Your instructions.
In your output, repeat each entry exactly and include no pictures.

(Stored items)
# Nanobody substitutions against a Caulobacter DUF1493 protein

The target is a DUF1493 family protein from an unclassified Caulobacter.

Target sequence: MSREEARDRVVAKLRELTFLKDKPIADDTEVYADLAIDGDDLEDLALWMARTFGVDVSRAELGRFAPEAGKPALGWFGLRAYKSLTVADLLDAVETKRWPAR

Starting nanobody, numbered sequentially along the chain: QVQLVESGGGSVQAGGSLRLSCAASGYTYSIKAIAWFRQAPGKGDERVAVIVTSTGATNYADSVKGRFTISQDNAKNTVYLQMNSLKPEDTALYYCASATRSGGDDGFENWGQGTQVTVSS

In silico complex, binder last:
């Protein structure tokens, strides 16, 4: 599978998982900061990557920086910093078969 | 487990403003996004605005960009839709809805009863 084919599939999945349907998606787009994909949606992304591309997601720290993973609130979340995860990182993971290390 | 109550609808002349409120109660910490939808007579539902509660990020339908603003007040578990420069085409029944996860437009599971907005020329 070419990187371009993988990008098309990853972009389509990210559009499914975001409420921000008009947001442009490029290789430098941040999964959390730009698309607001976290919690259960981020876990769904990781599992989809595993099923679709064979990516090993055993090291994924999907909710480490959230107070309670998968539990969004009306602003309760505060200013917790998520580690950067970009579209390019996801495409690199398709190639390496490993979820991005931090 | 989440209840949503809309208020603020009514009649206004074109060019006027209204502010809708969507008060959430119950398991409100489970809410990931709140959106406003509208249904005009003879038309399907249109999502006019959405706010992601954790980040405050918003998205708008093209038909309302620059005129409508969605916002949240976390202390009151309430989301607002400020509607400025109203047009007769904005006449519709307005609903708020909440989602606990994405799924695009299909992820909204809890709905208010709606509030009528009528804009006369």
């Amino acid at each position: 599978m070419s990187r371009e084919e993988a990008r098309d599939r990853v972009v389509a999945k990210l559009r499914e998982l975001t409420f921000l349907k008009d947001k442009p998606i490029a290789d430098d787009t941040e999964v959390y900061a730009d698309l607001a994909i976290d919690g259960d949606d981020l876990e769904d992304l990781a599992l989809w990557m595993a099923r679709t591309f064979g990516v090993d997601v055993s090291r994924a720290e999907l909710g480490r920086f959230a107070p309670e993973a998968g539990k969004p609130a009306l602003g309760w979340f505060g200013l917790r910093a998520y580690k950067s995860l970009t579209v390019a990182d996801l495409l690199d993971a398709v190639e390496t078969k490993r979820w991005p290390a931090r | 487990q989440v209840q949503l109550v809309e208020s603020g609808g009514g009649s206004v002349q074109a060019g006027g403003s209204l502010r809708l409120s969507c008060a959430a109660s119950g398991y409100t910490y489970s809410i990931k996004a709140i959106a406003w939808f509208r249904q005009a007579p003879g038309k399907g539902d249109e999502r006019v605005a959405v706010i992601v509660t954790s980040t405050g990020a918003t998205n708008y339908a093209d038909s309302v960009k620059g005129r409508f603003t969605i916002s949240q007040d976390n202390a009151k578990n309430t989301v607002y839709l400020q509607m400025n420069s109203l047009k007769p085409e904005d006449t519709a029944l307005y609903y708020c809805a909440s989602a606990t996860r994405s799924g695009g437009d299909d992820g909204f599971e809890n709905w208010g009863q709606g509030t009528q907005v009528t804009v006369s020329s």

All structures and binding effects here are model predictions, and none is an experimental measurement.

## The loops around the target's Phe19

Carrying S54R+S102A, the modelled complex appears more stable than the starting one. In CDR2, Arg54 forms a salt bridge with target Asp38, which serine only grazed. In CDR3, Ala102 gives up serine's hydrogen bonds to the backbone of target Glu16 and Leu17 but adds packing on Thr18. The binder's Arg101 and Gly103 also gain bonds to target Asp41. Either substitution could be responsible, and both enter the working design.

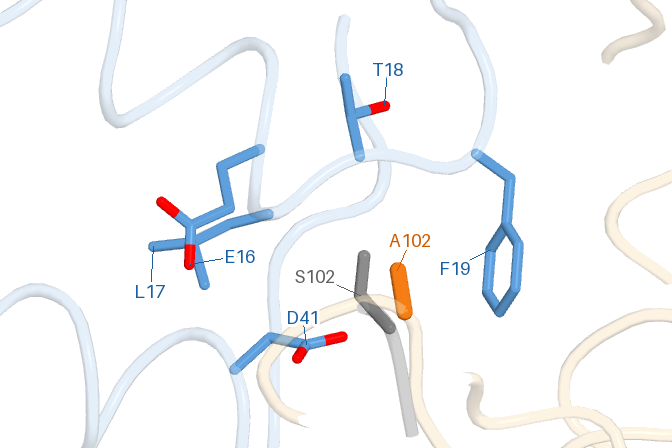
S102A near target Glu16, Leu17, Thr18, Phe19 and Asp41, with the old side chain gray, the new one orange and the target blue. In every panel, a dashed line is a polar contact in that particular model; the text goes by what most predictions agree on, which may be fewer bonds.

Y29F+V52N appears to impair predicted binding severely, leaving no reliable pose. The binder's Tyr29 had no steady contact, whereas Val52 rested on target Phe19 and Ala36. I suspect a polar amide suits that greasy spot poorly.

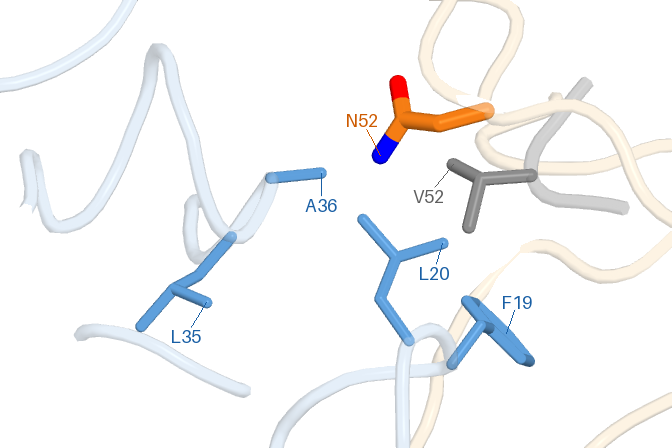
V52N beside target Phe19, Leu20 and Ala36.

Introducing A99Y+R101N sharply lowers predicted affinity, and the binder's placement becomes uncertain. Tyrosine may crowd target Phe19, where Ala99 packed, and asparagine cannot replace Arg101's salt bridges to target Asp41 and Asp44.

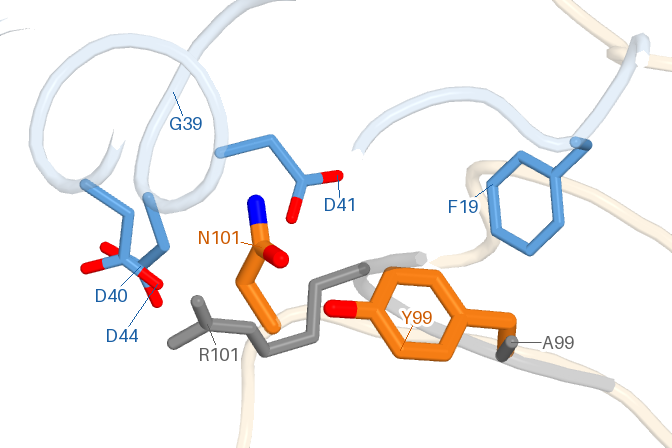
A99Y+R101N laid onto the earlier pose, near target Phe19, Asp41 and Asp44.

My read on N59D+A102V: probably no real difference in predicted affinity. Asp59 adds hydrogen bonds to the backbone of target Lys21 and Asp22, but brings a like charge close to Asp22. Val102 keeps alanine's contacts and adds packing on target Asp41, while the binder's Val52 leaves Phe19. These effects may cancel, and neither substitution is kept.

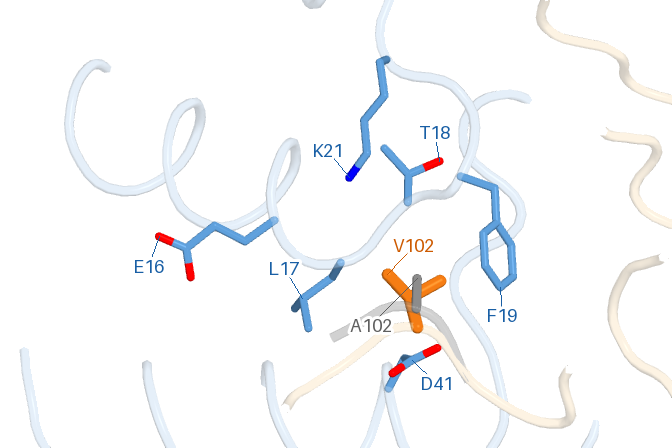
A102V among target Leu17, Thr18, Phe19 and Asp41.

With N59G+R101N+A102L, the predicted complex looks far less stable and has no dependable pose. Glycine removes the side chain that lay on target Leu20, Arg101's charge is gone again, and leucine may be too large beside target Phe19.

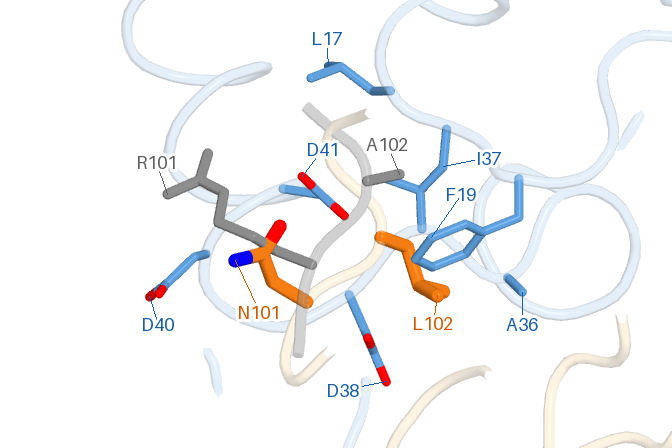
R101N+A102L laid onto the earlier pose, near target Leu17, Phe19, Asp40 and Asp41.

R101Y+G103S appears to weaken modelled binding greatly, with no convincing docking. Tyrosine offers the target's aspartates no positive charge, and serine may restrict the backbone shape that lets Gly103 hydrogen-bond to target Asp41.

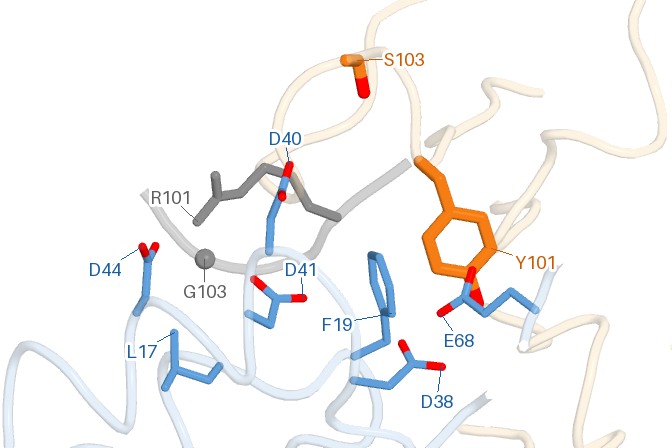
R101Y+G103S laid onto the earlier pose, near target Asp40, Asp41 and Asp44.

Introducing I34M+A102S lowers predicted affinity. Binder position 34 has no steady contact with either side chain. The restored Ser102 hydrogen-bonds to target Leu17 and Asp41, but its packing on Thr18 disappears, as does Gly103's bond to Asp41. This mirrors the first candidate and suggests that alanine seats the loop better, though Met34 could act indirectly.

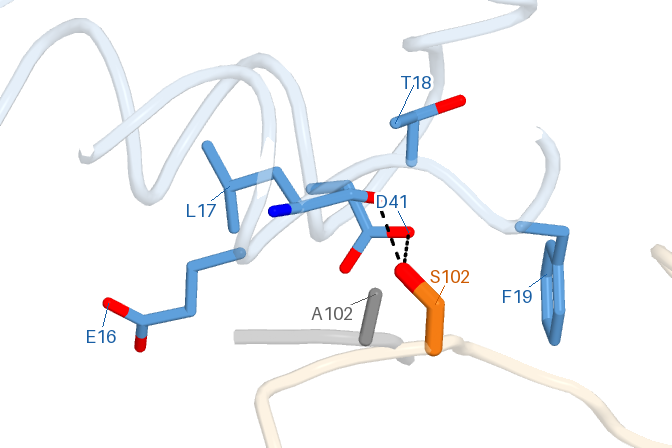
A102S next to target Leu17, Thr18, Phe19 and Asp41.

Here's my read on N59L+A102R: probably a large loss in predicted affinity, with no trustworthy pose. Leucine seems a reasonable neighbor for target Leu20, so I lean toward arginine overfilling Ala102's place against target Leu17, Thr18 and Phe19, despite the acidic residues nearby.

Solution to this task.
# Nanobody substitutions against a Caulobacter DUF1493 protein

The target is a DUF1493 family protein from an unclassified Caulobacter.

Target sequence: MSREEARDRVVAKLRELTFLKDKPIADDTEVYADLAIDGDDLEDLALWMARTFGVDVSRAELGRFAPEAGKPALGWFGLRAYKSLTVADLLDAVETKRWPAR

Starting nanobody, numbered sequentially along the chain: QVQLVESGGGSVQAGGSLRLSCAASGYTYSIKAIAWFRQAPGKGDERVAVIVTSTGATNYADSVKGRFTISQDNAKNTVYLQMNSLKPEDTALYYCASATRSGGDDGFENWGQGTQVTVSS

In silico complex, binder last:
């Protein structure tokens, strides 16, 4: 599978998982900061990557920086910093078969 | 487990403003996004605005960009839709809805009863 084919599939999945349907998606787009994909949606992304591309997601720290993973609130979340995860990182993971290390 | 109550609808002349409120109660910490939808007579539902509660990020339908603003007040578990420069085409029944996860437009599971907005020329 070419990187371009993988990008098309990853972009389509990210559009499914975001409420921000008009947001442009490029290789430098941040999964959390730009698309607001976290919690259960981020876990769904990781599992989809595993099923679709064979990516090993055993090291994924999907909710480490959230107070309670998968539990969004009306602003309760505060200013917790998520580690950067970009579209390019996801495409690199398709190639390496490993979820991005931090 | 989440209840949503809309208020603020009514009649206004074109060019006027209204502010809708969507008060959430119950398991409100489970809410990931709140959106406003509208249904005009003879038309399907249109999502006019959405706010992601954790980040405050918003998205708008093209038909309302620059005129409508969605916002949240976390202390009151309430989301607002400020509607400025109203047009007769904005006449519709307005609903708020909440989602606990994405799924695009299909992820909204809890709905208010709606509030009528009528804009006369």
């Amino acid at each position: 599978m070419s990187r371009e084919e993988a990008r098309d599939r990853v972009v389509a999945k990210l559009r499914e998982l975001t409420f921000l349907k008009d947001k442009p998606i490029a290789d430098d787009t941040e999964v959390y900061a730009d698309l607001a994909i976290d919690g259960d949606d981020l876990e769904d992304l990781a599992l989809w990557m595993a099923r679709t591309f064979g990516v090993d997601v055993s090291r994924a720290e999907l909710g480490r920086f959230a107070p309670e993973a998968g539990k969004p609130a009306l602003g309760w979340f505060g200013l917790r910093a998520y580690k950067s995860l970009t579209v390019a990182d996801l495409l690199d993971a398709v190639e390496t078969k490993r979820w991005p290390a931090r | 487990q989440v209840q949503l109550v809309e208020s603020g609808g009514g009649s206004v002349q074109a060019g006027g403003s209204l502010r809708l409120s969507c008060a959430a109660s119950g398991y409100t910490y489970s809410i990931k996004a709140i959106a406003w939808f509208r249904q005009a007579p003879g038309k399907g539902d249109e999502r006019v605005a959405v706010i992601v509660t954790s980040t405050g990020a918003t998205n708008y339908a093209d038909s309302v960009k620059g005129r409508f603003t969605i916002s949240q007040d976390n202390a009151k578990n309430t989301v607002y839709l400020q509607m400025n420069s109203l047009k007769p085409e904005d006449t519709a029944l307005y609903y708020c809805a909440s989602a606990t996860r994405s799924g695009g437009d299909d992820g909204f599971e809890n709905w208010g009863q709606g509030t009528q907005v009528t804009v006369s020329s």

All structures and binding effects here are model predictions, and none is an experimental measurement.

## The loops around the target's Phe19

Carrying S54R+S102A, the modelled complex appears more stable than the starting one. In CDR2, Arg54 forms a salt bridge with target Asp38, which serine only grazed. In CDR3, Ala102 gives up serine's hydrogen bonds to the backbone of target Glu16 and Leu17 but adds packing on Thr18. The binder's Arg101 and Gly103 also gain bonds to target Asp41. Either substitution could be responsible, and both enter the working design.

S102A near target Glu16, Leu17, Thr18, Phe19 and Asp41, with the old side chain gray, the new one orange and the target blue. In every panel, a dashed line is a polar contact in that particular model; the text goes by what most predictions agree on, which may be fewer bonds.

Y29F+V52N appears to impair predicted binding severely, leaving no reliable pose. The binder's Tyr29 had no steady contact, whereas Val52 rested on target Phe19 and Ala36. I suspect a polar amide suits that greasy spot poorly.

V52N beside target Phe19, Leu20 and Ala36.

Introducing A99Y+R101N sharply lowers predicted affinity, and the binder's placement becomes uncertain. Tyrosine may crowd target Phe19, where Ala99 packed, and asparagine cannot replace Arg101's salt bridges to target Asp41 and Asp44.

A99Y+R101N laid onto the earlier pose, near target Phe19, Asp41 and Asp44.

My read on N59D+A102V: probably no real difference in predicted affinity. Asp59 adds hydrogen bonds to the backbone of target Lys21 and Asp22, but brings a like charge close to Asp22. Val102 keeps alanine's contacts and adds packing on target Asp41, while the binder's Val52 leaves Phe19. These effects may cancel, and neither substitution is kept.

A102V among target Leu17, Thr18, Phe19 and Asp41.

With N59G+R101N+A102L, the predicted complex looks far less stable and has no dependable pose. Glycine removes the side chain that lay on target Leu20, Arg101's charge is gone again, and leucine may be too large beside target Phe19.

R101N+A102L laid onto the earlier pose, near target Leu17, Phe19, Asp40 and Asp41.

R101Y+G103S appears to weaken modelled binding greatly, with no convincing docking. Tyrosine offers the target's aspartates no positive charge, and serine may restrict the backbone shape that lets Gly103 hydrogen-bond to target Asp41.

R101Y+G103S laid onto the earlier pose, near target Asp40, Asp41 and Asp44.

Introducing I34M+A102S lowers predicted affinity. Binder position 34 has no steady contact with either side chain. The restored Ser102 hydrogen-bonds to target Leu17 and Asp41, but its packing on Thr18 disappears, as does Gly103's bond to Asp41. This mirrors the first candidate and suggests that alanine seats the loop better, though Met34 could act indirectly.

A102S next to target Leu17, Thr18, Phe19 and Asp41.

Here's my read on N59L+A102R: probably a large loss in predicted affinity, with no trustworthy pose. Leucine seems a reasonable neighbor for target Leu20, so I lean toward arginine overfilling Ala102's place against target Leu17, Thr18 and Phe19, despite the acidic residues nearby.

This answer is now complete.